Sir Baldwin is furious to find Jack with his wife while everyone else is in bed and forcefully demands an explanation from Olive, waking the whole house. Olive's answer to her predicament is to insist that she was playing gooseberry for Boadicea and the Lieutenant claiming her sister had set up the rendezvous and that she had heard the child leave her room and followed.

Boadicea cannot understand why her sister is telling such lies about her but accepts the role she has been forced into, even though it could mean public disgrace. This she does because she loves her sister and she understands that Olive is in grave danger from her husband. Sir Baldwin insists that he does not believe the story and Jack then tells him that he came to ask for Boadicea's hand in marriage. Realising that she might as well go the whole hog, Boadicea confirms the story is true and announces that she has accepted.

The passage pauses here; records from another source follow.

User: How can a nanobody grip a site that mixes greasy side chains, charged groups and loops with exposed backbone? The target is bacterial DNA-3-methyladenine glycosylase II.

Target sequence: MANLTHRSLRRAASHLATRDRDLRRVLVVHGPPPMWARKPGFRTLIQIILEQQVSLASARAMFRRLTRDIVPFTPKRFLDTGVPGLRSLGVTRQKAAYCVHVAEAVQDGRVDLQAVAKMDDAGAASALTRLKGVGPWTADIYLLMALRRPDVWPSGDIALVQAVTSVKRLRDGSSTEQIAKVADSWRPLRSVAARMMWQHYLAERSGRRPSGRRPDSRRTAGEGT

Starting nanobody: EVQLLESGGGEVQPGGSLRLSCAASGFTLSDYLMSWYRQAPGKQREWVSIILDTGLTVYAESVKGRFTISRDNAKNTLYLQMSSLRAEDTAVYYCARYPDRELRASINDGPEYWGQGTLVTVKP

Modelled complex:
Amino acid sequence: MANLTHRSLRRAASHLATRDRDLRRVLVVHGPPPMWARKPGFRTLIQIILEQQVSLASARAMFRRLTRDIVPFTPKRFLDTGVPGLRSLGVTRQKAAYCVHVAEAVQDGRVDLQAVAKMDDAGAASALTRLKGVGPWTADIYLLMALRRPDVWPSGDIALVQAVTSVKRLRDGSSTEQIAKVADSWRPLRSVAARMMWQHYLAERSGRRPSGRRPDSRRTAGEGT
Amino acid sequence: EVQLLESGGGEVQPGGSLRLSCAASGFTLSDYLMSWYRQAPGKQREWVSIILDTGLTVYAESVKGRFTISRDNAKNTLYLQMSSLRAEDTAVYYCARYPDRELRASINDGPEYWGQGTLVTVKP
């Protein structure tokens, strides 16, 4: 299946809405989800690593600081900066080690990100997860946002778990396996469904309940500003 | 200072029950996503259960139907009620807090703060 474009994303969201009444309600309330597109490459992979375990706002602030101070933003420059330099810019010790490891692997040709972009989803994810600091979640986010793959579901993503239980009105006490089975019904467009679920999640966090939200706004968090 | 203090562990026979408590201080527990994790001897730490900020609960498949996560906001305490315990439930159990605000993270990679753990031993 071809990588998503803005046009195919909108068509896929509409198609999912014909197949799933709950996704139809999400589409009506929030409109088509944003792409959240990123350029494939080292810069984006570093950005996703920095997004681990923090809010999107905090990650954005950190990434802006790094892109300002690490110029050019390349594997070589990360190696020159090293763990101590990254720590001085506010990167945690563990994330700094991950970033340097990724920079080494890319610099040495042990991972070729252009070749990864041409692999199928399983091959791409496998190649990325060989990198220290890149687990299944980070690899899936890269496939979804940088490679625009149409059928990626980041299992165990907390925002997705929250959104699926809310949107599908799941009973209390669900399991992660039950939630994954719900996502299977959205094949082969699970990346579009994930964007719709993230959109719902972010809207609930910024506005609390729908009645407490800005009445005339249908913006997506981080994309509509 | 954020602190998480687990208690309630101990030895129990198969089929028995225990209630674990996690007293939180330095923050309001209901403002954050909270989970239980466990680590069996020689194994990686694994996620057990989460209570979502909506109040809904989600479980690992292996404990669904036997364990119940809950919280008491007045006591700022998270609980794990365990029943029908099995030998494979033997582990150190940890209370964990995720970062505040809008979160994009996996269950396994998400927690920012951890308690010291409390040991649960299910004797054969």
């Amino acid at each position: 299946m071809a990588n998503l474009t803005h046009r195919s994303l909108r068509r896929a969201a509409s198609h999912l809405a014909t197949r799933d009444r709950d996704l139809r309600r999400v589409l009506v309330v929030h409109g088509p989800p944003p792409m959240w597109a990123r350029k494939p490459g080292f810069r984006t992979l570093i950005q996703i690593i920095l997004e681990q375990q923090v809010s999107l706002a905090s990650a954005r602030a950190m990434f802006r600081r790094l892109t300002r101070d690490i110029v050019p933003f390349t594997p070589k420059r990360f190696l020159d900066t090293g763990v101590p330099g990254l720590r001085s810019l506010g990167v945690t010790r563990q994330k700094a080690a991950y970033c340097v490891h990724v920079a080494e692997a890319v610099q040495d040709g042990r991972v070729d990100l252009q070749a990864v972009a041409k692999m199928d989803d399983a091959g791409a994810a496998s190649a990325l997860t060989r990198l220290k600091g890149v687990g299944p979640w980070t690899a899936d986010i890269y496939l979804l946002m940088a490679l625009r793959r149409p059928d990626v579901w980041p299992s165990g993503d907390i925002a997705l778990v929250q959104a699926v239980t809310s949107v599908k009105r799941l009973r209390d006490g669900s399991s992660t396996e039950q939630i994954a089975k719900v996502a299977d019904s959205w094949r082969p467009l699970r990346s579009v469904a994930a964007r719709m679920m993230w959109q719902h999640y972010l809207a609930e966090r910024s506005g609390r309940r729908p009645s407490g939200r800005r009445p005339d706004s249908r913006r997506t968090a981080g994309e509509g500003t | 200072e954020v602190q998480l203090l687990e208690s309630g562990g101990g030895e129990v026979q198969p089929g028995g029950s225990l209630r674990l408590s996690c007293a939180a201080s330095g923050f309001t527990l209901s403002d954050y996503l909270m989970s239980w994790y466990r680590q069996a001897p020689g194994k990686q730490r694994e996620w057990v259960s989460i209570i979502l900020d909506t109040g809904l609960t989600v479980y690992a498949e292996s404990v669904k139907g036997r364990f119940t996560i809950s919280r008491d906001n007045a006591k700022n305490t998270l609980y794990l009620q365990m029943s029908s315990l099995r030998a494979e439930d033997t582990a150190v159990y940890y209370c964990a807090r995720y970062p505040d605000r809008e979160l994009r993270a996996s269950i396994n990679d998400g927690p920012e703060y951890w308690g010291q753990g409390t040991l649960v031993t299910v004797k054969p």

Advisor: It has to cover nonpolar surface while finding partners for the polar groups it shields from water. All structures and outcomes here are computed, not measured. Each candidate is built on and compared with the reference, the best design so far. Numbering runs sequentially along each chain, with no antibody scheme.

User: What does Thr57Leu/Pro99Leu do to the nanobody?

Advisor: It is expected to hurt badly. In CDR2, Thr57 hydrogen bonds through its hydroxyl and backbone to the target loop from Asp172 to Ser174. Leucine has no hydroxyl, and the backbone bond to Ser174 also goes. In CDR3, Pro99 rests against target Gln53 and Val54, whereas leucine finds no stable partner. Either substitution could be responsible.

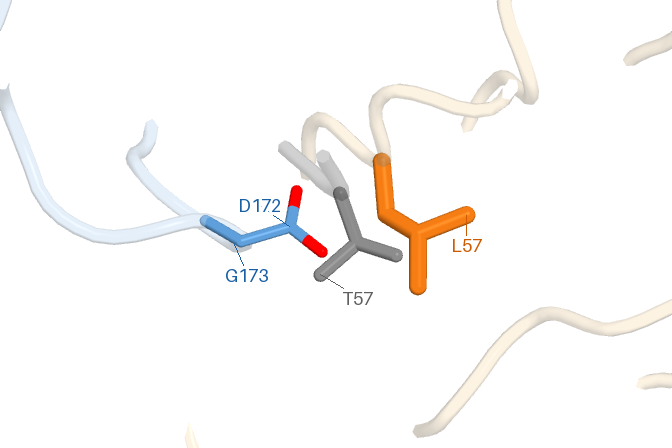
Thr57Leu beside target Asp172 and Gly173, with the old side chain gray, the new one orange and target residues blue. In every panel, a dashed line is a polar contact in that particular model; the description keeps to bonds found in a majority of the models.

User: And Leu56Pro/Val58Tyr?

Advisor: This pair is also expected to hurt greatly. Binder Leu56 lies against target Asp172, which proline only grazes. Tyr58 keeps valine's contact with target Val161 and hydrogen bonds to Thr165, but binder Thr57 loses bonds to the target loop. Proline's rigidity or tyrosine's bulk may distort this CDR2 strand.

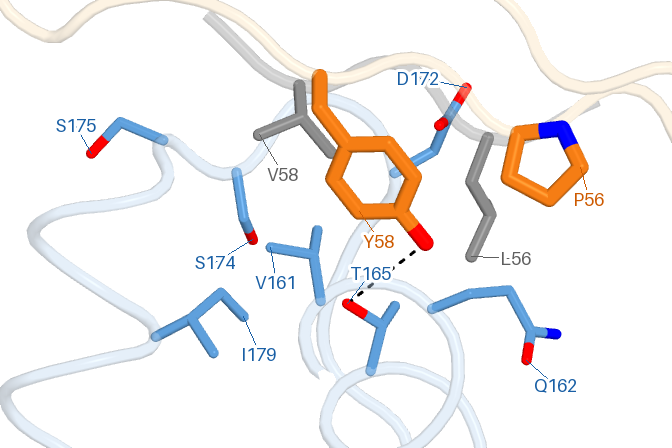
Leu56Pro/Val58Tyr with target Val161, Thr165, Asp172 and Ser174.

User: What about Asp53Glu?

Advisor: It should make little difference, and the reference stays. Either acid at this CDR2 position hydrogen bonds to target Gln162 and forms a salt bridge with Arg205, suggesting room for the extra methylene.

Over the next month Jack spends most evenings at the farm and before long he has fallen madly in love with Boadicea and she with him, this is obvious to everyone but the self-obsessed Olive, who still thinks the engagement is a farce that will be broken off as soon as the Lieutenant has returned to sea. Her illusions are shattered however after Cousin Barnaby starts complaining about young love birds, and having realised that her plans are not working out as expected Olive spins a web of lies, splitting the young couple up and inflicting misery and pain on both of them.